## LISTED RECORDS
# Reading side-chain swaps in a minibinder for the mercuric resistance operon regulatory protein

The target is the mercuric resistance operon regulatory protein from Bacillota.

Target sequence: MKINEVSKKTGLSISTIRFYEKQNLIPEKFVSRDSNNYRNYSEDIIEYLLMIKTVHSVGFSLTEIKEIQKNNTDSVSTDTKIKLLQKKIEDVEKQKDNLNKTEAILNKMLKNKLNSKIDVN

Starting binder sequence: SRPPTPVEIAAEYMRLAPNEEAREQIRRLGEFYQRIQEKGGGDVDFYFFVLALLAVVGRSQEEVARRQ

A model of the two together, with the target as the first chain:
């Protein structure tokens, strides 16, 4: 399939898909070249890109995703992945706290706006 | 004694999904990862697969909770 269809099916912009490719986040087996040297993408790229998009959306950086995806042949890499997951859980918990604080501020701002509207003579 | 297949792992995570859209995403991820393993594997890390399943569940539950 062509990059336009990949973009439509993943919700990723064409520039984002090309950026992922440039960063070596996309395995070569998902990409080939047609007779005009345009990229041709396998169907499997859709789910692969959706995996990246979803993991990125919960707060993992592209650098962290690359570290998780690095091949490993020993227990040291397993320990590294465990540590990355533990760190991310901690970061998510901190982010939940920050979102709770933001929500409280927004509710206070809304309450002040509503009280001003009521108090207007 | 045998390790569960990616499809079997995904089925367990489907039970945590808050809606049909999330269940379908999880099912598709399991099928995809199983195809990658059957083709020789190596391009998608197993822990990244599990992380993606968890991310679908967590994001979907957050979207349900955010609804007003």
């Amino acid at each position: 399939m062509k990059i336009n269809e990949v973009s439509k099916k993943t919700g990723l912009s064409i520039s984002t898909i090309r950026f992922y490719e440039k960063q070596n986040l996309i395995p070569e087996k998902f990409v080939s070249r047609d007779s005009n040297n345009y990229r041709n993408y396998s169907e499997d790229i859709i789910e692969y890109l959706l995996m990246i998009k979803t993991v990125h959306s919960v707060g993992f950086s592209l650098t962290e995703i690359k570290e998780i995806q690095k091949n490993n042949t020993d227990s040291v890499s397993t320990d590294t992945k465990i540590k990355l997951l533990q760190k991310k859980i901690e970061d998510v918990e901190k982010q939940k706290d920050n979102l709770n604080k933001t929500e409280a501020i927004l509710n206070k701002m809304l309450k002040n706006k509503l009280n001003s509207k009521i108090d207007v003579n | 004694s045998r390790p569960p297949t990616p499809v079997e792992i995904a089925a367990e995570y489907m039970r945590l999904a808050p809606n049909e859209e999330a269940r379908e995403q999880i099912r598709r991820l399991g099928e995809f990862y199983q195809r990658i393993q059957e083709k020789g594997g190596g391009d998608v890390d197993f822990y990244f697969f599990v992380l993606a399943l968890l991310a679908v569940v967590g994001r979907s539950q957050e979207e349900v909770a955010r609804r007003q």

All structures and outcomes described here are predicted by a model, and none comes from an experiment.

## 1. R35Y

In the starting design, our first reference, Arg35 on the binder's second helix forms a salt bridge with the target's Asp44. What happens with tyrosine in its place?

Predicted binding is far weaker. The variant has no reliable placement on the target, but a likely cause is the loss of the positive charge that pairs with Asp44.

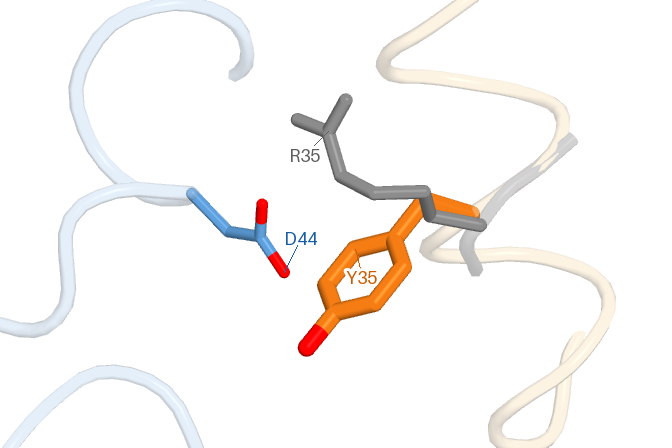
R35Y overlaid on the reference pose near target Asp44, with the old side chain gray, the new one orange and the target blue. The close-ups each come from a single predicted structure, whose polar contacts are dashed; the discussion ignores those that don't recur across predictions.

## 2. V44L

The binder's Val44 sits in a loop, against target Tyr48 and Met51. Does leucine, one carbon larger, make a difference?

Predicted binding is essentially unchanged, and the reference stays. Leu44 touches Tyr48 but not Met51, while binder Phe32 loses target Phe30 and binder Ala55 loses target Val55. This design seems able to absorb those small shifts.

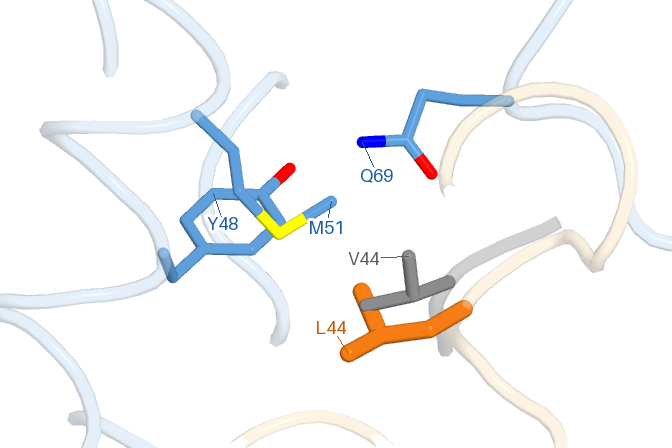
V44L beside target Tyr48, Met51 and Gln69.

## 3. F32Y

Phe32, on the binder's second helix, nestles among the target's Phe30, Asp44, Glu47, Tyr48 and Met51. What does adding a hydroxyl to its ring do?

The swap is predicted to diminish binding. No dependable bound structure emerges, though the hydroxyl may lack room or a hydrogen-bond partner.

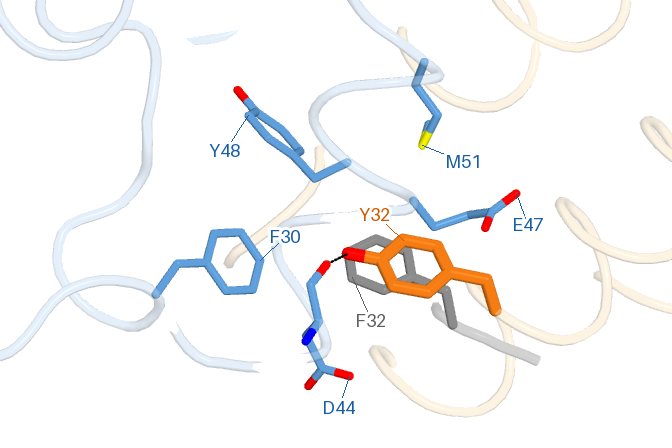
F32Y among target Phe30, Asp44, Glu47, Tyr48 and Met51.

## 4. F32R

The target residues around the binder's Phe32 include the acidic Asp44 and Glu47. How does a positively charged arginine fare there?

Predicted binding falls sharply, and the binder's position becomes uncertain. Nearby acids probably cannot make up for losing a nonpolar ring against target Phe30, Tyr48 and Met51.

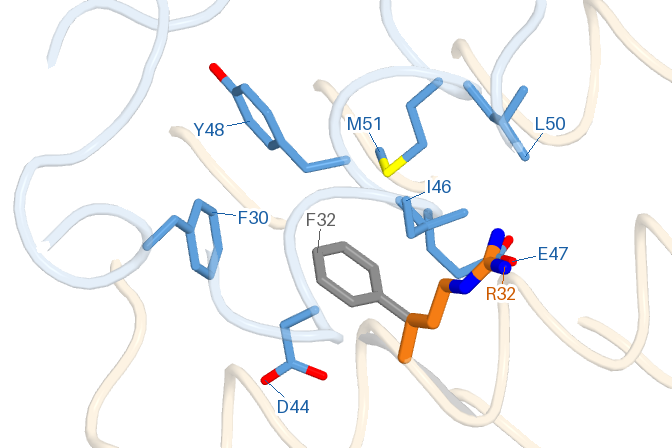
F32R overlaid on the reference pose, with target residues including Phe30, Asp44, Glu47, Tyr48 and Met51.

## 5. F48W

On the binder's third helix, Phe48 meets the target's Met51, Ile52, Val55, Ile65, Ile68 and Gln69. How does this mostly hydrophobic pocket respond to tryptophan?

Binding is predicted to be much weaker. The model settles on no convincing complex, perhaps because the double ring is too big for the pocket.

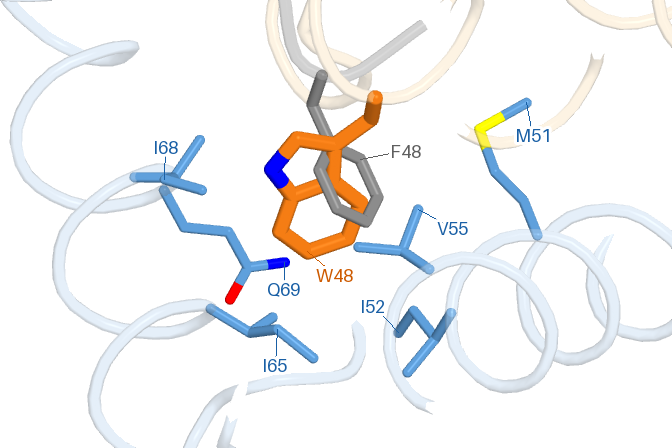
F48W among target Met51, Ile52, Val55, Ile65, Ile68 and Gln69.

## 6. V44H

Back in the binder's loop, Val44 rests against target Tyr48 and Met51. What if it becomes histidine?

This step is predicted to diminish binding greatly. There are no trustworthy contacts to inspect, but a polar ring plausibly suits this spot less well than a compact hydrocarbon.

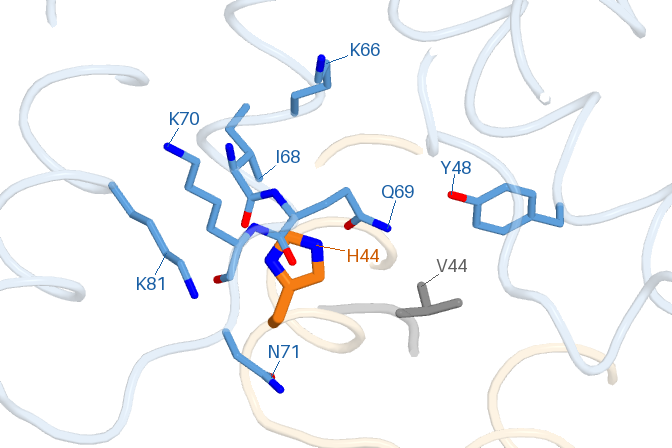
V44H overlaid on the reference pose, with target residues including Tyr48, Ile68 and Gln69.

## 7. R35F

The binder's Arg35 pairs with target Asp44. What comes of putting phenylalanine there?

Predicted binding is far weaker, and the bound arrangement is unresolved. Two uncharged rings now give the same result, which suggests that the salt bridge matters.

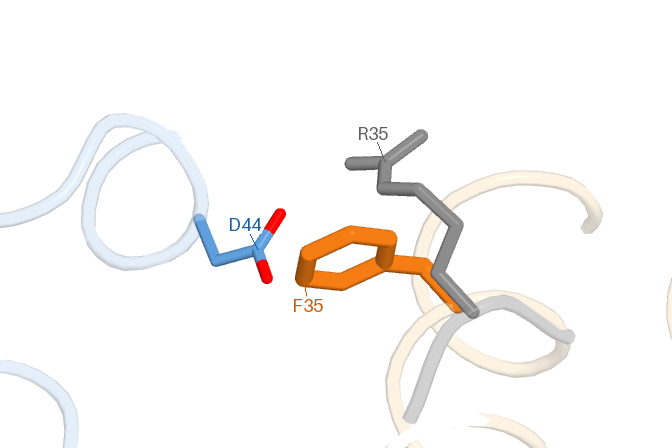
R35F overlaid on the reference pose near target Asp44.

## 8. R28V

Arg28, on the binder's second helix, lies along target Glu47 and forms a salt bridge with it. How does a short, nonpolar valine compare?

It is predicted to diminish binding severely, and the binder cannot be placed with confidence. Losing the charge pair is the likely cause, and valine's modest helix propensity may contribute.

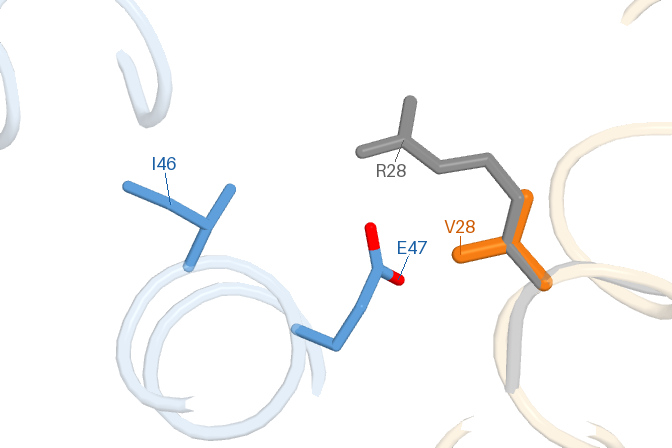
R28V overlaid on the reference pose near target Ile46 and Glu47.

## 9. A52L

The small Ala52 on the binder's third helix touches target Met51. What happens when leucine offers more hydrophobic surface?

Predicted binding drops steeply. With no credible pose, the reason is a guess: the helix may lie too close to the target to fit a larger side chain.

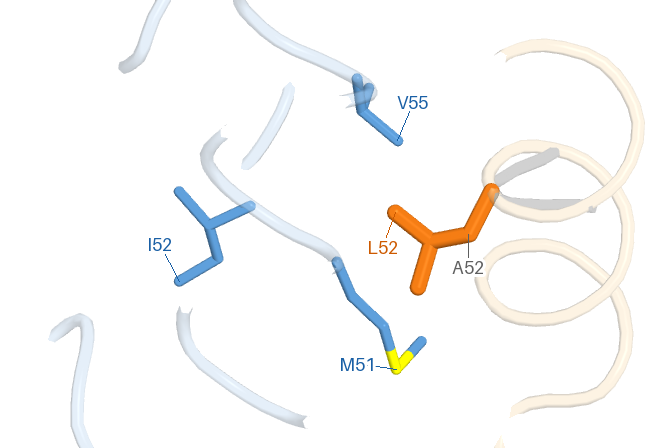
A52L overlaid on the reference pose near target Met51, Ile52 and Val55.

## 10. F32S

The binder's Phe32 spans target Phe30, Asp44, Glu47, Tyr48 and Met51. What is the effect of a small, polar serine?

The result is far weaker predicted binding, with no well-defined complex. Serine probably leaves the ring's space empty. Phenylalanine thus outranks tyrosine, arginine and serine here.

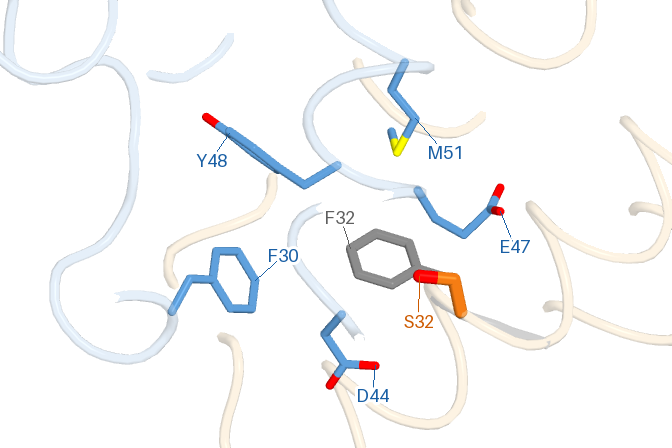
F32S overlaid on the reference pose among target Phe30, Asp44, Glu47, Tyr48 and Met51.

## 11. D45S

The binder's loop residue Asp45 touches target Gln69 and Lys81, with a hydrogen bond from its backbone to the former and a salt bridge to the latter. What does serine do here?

## WORK ITEM
Where a line of the entries contains the word "pairs", copy that line.

## RESULT BELOW
Predicted binding is far weaker. The variant has no reliable placement on the target, but a likely cause is the loss of the positive charge that pairs with Asp44.
The binder's Arg35 pairs with target Asp44. What comes of putting phenylalanine there?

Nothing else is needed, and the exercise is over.